Determine the number of lines below that contain "beside". Write nothing but that number.

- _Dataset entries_
====================

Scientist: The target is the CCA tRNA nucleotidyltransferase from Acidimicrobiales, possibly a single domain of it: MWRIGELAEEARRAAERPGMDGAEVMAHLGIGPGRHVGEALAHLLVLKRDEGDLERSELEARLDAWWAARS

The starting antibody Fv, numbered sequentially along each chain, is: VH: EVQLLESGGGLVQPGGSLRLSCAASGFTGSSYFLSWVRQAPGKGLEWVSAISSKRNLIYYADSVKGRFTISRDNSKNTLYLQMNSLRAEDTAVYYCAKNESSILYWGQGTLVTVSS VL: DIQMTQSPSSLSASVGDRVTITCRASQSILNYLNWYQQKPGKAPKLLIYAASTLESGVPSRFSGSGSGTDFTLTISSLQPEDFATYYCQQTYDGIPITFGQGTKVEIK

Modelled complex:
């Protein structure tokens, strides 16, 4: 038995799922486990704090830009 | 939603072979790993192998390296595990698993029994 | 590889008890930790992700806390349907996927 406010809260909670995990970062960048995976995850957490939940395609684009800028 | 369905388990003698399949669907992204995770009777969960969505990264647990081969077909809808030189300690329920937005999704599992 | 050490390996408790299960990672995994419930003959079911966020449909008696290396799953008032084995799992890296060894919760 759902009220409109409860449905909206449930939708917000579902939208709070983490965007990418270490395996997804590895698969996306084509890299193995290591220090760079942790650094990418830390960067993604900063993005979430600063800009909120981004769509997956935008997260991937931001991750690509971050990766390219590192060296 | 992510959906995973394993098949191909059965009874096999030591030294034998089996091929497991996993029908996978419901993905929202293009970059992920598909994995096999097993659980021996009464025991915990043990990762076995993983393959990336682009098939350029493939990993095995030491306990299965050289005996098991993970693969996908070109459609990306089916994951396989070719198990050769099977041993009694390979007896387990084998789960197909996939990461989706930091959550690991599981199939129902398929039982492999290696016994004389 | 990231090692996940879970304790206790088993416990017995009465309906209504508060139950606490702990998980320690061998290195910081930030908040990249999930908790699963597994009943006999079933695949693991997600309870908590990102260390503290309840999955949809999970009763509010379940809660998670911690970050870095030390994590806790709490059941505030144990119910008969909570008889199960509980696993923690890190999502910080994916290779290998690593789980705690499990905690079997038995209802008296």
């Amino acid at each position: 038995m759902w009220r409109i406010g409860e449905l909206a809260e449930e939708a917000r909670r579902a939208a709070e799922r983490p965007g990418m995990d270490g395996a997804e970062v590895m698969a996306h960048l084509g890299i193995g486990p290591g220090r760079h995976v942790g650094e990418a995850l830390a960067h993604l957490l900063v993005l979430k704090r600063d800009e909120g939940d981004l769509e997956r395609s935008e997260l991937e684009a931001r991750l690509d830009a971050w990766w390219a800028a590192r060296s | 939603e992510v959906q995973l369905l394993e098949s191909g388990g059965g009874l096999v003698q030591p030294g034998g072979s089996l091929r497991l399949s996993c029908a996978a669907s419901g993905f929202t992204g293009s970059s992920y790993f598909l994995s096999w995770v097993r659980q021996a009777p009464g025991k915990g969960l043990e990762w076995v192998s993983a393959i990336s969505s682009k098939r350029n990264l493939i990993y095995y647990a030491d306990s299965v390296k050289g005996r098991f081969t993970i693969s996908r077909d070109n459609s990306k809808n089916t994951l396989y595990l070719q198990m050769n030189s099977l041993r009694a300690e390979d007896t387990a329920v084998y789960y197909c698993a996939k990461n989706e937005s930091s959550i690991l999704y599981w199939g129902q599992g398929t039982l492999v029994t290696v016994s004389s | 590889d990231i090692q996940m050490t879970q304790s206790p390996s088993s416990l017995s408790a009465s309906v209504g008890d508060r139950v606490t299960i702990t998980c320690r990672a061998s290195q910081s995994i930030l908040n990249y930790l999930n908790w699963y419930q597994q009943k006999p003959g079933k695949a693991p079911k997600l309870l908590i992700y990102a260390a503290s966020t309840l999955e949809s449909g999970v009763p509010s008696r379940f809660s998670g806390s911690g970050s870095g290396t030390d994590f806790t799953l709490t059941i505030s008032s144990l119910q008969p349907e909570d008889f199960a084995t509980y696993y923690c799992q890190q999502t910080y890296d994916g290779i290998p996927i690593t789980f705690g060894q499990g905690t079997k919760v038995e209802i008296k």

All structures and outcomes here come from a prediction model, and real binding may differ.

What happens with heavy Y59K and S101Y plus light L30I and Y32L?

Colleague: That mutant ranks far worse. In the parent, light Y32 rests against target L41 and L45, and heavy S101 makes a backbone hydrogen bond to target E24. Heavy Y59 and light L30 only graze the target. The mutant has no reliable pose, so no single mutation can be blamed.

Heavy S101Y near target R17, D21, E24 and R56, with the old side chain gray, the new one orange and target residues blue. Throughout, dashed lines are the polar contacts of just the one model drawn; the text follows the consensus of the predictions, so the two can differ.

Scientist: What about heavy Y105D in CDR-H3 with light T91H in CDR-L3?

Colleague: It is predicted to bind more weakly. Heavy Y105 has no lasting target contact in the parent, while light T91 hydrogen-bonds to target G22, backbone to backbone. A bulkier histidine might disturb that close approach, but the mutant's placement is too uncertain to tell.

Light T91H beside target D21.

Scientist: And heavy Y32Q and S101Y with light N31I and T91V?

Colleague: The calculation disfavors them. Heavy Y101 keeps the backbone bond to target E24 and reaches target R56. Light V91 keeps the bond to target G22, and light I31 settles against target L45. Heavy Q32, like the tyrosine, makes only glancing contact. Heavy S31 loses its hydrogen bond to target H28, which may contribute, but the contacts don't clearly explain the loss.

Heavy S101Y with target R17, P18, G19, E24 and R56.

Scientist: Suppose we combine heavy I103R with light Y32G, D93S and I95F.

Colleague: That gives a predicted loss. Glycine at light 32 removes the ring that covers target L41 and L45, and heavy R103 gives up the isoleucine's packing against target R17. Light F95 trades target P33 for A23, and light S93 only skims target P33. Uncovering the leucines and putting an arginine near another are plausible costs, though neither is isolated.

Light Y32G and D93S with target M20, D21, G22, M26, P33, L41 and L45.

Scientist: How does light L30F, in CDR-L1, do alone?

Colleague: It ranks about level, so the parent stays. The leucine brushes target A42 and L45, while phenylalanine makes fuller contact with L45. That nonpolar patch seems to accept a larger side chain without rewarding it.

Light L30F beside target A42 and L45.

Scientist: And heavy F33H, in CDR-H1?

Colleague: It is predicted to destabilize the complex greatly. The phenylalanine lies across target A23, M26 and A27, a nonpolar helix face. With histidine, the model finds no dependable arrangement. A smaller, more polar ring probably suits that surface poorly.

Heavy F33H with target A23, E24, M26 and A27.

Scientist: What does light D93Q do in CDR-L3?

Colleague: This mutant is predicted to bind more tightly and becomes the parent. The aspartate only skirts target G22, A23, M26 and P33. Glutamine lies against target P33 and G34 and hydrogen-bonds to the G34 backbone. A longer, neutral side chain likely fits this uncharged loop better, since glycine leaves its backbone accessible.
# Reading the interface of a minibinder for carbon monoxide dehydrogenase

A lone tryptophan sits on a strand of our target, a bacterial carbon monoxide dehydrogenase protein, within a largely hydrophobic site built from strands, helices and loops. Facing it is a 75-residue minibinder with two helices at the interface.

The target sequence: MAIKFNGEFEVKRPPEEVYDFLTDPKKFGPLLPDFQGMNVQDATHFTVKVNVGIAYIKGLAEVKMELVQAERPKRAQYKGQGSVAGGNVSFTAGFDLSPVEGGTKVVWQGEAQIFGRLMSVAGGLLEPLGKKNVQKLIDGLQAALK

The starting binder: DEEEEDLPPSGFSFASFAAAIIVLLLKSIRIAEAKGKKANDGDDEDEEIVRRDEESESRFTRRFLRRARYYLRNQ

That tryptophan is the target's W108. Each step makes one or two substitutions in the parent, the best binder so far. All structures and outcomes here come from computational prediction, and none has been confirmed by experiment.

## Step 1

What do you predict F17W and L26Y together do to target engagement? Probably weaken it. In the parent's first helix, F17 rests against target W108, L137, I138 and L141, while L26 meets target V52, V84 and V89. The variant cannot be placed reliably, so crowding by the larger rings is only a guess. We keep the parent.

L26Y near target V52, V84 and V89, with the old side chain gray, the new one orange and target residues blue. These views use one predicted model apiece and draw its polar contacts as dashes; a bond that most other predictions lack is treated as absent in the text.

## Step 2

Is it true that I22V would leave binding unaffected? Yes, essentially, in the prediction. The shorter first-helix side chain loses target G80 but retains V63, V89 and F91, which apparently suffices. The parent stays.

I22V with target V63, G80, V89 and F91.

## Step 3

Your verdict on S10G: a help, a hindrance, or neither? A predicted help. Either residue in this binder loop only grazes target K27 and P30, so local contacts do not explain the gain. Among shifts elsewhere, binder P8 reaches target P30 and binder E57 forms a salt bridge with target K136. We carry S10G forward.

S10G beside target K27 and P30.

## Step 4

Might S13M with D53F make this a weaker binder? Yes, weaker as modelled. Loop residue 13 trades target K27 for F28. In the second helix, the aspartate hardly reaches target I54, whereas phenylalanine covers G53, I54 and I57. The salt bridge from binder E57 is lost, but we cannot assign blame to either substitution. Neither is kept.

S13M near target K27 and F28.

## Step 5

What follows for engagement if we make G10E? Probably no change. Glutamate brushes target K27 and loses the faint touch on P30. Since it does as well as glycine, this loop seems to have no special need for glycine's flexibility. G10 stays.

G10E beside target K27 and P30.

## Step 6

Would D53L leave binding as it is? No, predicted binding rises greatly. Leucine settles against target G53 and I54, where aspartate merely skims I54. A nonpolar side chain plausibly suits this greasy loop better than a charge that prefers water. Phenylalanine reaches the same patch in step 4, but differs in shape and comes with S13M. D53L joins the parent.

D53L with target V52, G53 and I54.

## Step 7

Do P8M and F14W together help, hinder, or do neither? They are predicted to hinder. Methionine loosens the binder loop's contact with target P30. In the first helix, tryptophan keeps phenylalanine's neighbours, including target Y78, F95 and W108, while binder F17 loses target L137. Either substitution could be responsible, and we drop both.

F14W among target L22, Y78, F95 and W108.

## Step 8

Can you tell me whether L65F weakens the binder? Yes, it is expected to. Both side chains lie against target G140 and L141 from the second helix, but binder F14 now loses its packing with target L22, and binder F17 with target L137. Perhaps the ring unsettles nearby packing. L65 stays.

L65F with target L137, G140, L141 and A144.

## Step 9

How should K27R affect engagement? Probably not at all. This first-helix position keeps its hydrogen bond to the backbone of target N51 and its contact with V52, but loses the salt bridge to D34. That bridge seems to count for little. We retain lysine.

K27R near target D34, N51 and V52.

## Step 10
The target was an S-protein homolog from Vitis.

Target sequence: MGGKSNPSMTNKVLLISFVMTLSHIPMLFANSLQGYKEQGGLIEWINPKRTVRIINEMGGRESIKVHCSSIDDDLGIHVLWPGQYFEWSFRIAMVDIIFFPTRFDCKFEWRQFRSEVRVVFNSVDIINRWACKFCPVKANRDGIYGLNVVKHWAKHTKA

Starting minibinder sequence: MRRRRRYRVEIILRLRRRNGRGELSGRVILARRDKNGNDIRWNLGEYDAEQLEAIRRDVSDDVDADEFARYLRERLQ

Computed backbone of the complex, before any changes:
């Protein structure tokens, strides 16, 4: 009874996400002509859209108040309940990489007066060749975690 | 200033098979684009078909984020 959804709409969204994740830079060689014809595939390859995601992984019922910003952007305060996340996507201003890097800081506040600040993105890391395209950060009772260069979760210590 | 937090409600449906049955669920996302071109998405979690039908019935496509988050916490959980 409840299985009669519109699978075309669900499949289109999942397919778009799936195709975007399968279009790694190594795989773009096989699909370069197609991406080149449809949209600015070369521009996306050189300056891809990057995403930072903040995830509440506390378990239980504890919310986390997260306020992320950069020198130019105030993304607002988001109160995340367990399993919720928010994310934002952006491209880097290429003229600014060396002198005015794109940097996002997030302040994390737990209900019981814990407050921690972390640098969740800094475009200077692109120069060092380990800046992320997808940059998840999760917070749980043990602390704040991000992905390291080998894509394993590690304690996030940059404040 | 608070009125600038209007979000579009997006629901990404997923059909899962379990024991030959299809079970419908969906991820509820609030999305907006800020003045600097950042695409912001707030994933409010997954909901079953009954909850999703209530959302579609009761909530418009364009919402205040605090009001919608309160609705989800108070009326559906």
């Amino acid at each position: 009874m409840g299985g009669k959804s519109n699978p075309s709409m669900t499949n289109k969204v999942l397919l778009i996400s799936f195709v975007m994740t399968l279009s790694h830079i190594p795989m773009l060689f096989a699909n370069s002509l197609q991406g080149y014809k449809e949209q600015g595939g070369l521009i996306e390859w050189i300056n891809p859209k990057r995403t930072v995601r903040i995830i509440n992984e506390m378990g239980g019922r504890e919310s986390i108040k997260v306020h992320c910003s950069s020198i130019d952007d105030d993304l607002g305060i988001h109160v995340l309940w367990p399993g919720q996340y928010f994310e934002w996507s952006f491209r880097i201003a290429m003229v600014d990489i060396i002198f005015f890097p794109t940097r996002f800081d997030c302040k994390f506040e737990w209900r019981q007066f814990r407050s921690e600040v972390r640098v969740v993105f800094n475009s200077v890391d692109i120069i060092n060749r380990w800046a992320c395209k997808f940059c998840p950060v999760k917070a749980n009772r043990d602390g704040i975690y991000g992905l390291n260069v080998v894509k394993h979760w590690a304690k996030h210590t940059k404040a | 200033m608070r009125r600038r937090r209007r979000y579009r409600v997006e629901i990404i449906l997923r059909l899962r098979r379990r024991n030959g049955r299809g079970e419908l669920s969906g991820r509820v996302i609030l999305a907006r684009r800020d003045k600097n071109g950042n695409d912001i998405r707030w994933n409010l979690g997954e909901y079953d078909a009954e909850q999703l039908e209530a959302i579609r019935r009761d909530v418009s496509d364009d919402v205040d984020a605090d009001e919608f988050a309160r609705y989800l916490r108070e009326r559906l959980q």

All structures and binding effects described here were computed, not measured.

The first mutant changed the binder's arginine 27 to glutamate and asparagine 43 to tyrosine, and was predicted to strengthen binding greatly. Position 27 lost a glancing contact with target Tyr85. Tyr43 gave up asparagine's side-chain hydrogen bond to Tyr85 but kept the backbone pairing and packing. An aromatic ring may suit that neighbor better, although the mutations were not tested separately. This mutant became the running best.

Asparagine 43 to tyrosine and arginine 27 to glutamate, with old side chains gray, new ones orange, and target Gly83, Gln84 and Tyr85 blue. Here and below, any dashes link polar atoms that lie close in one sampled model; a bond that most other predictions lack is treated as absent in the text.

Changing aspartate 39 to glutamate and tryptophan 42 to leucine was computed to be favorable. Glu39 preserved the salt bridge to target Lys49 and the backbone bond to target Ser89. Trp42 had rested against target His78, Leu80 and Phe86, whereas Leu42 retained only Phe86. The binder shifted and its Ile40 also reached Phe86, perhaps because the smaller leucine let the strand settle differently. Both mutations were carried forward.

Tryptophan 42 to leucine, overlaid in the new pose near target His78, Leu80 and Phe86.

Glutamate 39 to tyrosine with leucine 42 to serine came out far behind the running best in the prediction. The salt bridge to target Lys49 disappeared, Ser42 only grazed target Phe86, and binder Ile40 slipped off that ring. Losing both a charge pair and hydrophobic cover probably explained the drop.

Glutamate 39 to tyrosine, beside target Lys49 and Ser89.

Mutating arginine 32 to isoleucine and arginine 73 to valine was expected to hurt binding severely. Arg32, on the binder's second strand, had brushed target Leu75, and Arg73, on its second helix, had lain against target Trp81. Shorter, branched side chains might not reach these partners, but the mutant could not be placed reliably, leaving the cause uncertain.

====================

- _Expected output_
5